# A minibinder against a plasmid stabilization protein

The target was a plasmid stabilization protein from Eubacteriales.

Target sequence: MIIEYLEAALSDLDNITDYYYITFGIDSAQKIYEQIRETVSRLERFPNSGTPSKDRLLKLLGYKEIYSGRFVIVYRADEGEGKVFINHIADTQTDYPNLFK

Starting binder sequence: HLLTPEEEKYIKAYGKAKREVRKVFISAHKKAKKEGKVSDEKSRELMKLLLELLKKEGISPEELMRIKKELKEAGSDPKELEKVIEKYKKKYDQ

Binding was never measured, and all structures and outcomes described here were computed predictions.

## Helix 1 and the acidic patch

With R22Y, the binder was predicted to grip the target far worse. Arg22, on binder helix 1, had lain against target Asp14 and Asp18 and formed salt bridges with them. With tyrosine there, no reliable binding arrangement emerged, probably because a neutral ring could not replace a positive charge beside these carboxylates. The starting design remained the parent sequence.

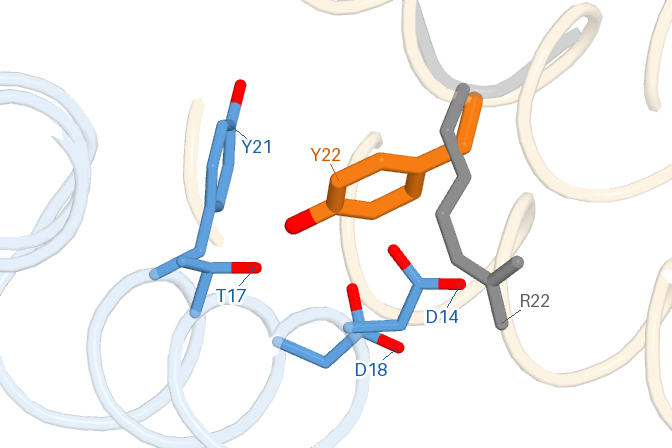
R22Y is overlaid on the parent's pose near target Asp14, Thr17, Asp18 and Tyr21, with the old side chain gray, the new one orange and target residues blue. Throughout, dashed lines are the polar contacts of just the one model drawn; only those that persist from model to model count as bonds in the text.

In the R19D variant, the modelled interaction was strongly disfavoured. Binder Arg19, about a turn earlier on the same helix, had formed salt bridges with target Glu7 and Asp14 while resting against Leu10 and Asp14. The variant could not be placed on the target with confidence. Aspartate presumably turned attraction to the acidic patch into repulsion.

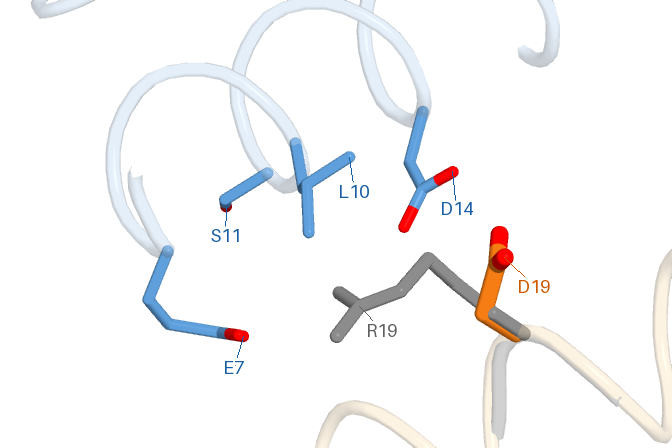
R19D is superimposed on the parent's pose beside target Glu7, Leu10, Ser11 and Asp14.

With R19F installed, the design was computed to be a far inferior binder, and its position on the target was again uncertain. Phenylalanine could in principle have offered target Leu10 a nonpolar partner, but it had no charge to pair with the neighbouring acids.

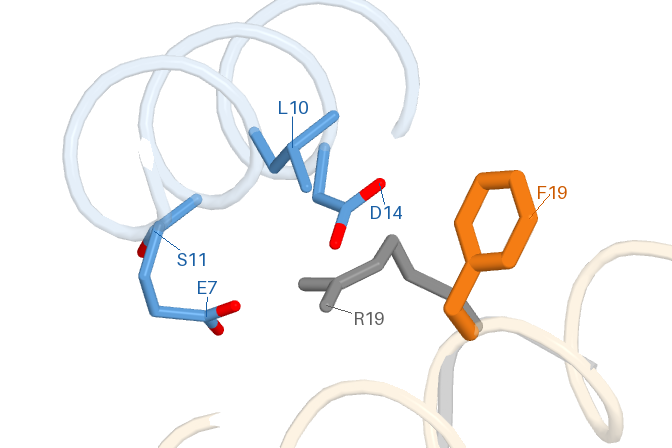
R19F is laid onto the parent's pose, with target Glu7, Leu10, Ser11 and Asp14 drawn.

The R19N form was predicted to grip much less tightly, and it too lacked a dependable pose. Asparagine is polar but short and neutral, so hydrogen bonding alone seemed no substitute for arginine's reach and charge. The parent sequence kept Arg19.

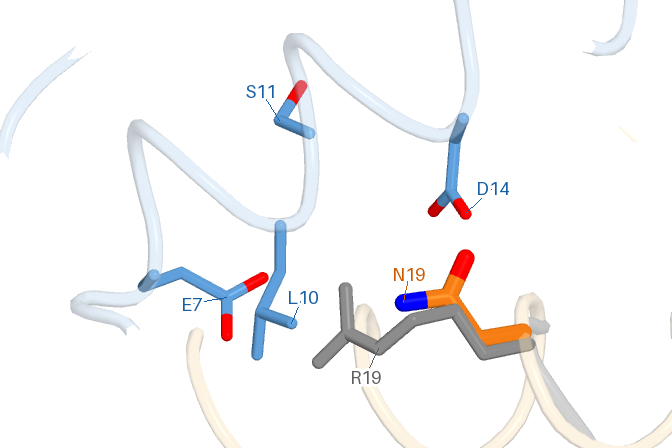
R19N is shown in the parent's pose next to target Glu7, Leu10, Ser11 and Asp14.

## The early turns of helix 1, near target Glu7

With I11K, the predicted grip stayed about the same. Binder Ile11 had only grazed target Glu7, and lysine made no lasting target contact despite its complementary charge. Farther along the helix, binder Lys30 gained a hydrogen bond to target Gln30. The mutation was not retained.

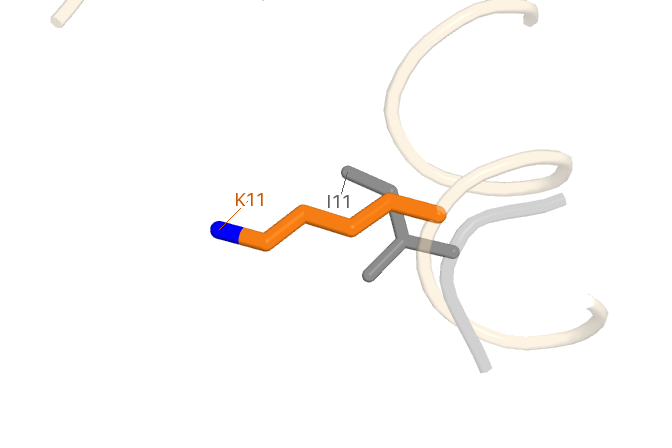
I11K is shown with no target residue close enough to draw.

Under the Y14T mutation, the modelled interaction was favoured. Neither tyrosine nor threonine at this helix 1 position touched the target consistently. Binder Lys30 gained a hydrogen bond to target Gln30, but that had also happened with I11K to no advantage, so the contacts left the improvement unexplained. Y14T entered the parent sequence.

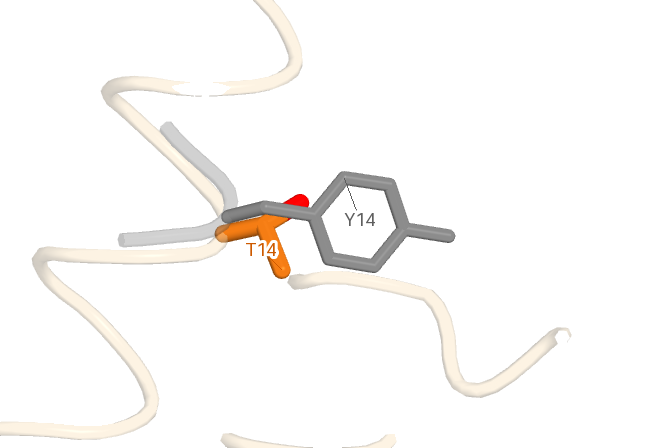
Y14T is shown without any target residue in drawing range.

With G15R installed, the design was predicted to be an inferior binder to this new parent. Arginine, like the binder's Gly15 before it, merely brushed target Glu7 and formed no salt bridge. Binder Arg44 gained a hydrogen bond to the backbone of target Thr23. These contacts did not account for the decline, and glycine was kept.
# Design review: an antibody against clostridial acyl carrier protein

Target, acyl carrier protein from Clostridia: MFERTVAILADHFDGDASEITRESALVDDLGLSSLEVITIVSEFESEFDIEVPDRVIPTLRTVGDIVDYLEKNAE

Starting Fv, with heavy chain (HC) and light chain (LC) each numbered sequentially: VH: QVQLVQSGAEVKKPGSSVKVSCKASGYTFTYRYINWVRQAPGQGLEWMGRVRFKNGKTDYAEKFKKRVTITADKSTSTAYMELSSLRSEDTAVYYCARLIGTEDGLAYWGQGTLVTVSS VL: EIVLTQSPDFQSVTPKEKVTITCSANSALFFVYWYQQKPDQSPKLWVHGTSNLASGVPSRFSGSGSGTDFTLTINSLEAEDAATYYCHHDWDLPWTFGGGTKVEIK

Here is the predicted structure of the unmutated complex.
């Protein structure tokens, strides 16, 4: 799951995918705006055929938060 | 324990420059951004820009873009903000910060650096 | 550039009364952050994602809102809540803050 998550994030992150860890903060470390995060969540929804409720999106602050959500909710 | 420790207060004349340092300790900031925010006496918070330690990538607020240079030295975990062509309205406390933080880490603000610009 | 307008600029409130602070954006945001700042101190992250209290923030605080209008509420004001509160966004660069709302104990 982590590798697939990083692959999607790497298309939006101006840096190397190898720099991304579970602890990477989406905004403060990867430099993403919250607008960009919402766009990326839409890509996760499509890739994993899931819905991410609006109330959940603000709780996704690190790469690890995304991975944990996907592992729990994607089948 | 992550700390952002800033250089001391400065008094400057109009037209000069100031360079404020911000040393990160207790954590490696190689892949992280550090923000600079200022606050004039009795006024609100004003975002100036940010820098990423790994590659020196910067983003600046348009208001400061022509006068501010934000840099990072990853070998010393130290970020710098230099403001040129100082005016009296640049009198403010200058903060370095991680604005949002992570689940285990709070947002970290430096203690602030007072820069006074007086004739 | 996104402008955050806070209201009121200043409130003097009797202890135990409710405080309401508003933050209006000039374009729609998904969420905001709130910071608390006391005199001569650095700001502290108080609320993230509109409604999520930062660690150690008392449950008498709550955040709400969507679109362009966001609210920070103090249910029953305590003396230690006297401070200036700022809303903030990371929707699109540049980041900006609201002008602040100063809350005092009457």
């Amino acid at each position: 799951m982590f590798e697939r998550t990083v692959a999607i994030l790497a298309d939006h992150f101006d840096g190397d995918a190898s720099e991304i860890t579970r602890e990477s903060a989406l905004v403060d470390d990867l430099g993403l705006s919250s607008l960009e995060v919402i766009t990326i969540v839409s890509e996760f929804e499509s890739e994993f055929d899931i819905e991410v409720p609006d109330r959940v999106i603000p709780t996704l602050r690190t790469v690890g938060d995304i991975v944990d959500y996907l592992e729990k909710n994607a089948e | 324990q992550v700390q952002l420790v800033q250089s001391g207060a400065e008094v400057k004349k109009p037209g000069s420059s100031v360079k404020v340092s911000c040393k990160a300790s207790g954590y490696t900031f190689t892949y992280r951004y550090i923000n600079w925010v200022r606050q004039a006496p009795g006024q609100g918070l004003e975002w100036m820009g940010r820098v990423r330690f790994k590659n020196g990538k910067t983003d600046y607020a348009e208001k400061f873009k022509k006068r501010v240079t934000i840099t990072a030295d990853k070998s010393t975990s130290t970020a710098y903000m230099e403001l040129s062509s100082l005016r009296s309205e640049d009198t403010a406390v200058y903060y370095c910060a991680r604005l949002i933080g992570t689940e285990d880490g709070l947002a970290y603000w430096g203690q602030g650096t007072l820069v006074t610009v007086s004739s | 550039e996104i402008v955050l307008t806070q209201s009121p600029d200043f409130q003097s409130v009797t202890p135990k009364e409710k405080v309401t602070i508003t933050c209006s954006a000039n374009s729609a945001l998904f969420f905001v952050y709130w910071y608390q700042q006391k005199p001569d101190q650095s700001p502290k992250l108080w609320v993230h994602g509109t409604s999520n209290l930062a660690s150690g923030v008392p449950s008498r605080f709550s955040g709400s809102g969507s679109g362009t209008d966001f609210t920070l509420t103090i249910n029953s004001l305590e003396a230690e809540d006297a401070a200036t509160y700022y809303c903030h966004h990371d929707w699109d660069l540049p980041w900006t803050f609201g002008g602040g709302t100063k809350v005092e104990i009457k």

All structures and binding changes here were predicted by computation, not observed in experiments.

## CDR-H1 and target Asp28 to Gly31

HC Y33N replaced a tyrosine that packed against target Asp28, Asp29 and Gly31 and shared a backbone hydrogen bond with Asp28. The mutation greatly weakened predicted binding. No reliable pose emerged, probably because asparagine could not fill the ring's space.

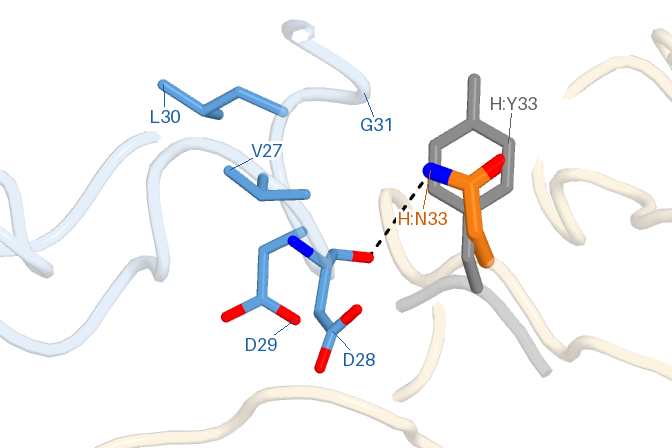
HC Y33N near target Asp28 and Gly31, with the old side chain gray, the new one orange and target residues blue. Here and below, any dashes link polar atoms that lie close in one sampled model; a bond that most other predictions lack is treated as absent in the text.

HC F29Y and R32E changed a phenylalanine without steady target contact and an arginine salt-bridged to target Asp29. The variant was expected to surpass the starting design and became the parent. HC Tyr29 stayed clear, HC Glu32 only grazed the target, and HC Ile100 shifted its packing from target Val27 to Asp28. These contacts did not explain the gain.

..........

Activity ▸ Set down exactly the lines from the one that contains "HC Y33N near" to the final line above, both included, and nothing more.

Exercise result ▸
HC Y33N near target Asp28 and Gly31, with the old side chain gray, the new one orange and target residues blue. Here and below, any dashes link polar atoms that lie close in one sampled model; a bond that most other predictions lack is treated as absent in the text.

HC F29Y and R32E changed a phenylalanine without steady target contact and an arginine salt-bridged to target Asp29. The variant was expected to surpass the starting design and became the parent. HC Tyr29 stayed clear, HC Glu32 only grazed the target, and HC Ile100 shifted its packing from target Val27 to Asp28. These contacts did not explain the gain.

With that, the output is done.